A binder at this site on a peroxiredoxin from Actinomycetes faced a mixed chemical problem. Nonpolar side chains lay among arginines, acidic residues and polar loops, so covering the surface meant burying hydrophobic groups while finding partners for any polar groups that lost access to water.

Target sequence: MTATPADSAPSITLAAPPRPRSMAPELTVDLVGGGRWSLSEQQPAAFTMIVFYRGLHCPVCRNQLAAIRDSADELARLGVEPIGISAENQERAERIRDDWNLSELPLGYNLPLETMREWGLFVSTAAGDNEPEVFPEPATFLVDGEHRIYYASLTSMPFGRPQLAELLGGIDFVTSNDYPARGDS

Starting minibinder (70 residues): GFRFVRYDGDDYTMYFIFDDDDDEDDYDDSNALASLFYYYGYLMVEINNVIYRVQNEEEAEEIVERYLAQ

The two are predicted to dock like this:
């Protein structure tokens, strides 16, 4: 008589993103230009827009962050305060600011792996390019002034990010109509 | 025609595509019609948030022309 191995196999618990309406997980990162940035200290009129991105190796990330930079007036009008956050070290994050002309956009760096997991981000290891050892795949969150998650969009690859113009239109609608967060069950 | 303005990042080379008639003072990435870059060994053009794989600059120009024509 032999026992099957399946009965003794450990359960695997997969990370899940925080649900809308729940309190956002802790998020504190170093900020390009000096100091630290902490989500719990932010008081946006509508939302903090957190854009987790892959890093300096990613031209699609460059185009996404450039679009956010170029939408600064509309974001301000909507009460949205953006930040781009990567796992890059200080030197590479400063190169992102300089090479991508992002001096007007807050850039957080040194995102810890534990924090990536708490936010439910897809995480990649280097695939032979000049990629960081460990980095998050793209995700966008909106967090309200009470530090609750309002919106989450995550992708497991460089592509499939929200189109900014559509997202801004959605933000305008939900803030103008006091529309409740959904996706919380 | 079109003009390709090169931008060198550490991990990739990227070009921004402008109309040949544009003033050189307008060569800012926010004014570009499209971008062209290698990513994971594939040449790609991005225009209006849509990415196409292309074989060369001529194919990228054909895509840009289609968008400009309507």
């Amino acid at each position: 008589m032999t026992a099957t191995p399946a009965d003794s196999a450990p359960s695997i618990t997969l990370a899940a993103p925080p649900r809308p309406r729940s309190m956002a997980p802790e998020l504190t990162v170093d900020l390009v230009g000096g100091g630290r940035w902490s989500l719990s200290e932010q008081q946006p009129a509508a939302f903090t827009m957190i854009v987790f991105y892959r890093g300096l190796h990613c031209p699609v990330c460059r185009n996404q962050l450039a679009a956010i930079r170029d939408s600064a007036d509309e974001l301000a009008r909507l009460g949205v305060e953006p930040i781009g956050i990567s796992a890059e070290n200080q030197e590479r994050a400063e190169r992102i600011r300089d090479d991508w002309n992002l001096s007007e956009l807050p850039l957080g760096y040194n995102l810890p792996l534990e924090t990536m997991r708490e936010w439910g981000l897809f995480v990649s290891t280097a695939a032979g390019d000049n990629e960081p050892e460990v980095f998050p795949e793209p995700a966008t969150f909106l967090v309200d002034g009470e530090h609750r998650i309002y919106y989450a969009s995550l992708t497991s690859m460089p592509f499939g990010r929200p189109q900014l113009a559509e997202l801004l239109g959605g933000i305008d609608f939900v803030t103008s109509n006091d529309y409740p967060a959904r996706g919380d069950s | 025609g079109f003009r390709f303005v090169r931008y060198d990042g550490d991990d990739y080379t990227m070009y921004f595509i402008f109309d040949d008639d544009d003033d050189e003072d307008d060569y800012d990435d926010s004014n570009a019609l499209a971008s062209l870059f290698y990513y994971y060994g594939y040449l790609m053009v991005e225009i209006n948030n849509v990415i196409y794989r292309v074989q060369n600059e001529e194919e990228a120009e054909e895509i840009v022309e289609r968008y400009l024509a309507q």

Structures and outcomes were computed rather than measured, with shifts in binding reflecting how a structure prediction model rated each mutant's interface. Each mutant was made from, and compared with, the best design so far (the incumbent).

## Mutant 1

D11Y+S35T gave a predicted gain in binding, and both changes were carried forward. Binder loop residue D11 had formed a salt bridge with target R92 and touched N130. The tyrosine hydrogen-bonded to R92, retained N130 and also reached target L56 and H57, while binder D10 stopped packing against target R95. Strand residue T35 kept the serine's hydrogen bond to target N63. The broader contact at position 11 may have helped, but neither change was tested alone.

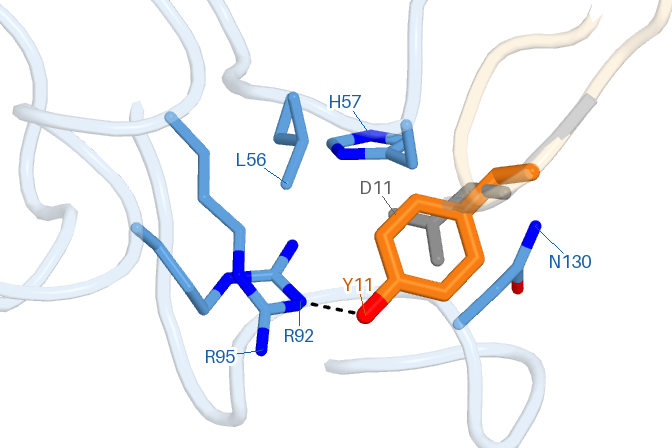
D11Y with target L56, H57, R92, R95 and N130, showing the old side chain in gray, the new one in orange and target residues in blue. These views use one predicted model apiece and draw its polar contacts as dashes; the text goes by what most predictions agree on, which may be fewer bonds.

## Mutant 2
------------------------------------------------------------
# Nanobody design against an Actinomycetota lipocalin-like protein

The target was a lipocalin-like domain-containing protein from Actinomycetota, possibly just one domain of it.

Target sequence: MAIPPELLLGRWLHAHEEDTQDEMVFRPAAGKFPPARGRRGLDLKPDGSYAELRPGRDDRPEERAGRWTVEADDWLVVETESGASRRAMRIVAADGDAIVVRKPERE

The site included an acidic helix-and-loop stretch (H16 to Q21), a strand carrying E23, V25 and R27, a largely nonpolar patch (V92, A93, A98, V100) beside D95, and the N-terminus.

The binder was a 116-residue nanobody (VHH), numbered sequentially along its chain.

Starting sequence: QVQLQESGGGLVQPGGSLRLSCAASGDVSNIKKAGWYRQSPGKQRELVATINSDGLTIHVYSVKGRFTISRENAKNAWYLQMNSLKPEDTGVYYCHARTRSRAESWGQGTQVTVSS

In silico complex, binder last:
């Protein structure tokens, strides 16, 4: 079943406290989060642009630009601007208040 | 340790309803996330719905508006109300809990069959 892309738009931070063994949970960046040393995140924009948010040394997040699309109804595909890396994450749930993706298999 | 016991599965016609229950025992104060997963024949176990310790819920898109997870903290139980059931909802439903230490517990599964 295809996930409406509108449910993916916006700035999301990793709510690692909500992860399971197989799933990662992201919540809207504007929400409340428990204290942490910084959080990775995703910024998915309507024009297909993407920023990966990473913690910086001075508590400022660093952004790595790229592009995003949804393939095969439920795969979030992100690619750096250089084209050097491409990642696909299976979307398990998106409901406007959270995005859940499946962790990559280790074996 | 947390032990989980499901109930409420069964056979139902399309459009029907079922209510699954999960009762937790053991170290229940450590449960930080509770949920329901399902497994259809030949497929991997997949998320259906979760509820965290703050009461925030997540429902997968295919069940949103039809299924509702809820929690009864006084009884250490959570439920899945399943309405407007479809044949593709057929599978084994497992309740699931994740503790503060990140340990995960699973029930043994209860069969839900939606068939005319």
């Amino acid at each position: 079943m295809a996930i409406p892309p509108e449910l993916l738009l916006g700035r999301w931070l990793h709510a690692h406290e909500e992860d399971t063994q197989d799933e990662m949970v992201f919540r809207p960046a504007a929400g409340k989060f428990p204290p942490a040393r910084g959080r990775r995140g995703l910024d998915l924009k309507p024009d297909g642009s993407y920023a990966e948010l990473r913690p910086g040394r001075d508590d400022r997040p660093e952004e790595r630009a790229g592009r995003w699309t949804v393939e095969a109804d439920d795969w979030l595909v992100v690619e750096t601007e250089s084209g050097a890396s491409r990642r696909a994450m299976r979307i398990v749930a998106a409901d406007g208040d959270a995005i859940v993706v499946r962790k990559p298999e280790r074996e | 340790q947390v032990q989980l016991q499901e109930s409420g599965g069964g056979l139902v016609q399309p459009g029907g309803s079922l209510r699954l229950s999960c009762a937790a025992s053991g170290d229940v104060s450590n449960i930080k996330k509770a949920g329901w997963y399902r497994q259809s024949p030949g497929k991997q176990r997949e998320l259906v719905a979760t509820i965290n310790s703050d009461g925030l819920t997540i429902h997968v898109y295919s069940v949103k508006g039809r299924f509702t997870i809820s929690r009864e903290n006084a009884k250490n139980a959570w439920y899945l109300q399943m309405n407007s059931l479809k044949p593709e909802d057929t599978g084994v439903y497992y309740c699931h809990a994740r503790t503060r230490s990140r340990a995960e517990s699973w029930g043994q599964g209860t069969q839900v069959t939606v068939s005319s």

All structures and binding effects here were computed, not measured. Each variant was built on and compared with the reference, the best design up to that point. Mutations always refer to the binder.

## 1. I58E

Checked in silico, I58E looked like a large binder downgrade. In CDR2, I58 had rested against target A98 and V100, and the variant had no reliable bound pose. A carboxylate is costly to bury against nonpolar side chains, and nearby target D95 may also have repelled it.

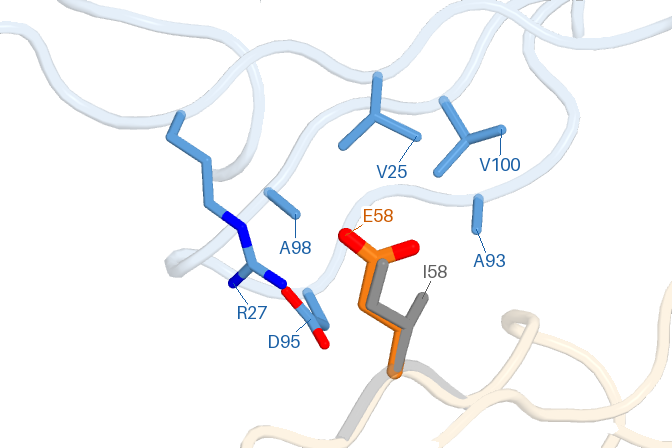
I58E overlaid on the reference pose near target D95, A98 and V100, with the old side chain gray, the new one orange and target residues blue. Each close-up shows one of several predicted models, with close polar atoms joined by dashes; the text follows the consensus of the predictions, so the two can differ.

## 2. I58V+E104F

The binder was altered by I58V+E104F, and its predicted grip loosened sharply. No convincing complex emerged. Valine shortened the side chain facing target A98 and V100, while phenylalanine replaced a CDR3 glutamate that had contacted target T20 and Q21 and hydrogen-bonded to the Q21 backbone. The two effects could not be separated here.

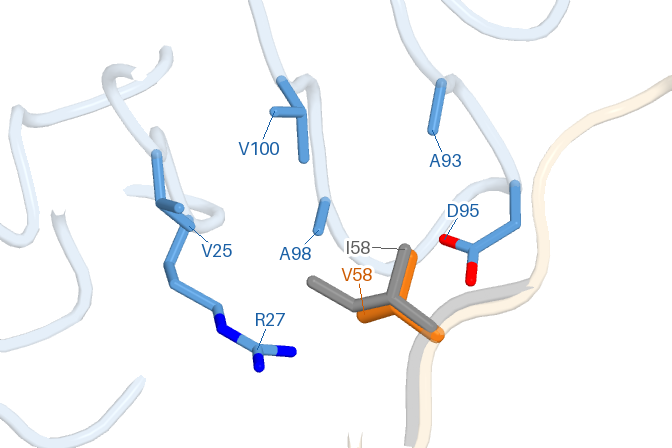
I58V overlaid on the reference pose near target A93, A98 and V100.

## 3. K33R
------------------------------------------------------------
• **BRIEF**: Give again, word for word, every line of the listing above from the one with "The binder was a 116-residue" to the one with "In silico complex, binder", both inclusive, and nothing beyond them.

• **TASK SOLUTION**:
The binder was a 116-residue nanobody (VHH), numbered sequentially along its chain.

Starting sequence: QVQLQESGGGLVQPGGSLRLSCAASGDVSNIKKAGWYRQSPGKQRELVATINSDGLTIHVYSVKGRFTISRENAKNAWYLQMNSLKPEDTGVYYCHARTRSRAESWGQGTQVTVSS

In silico complex, binder last:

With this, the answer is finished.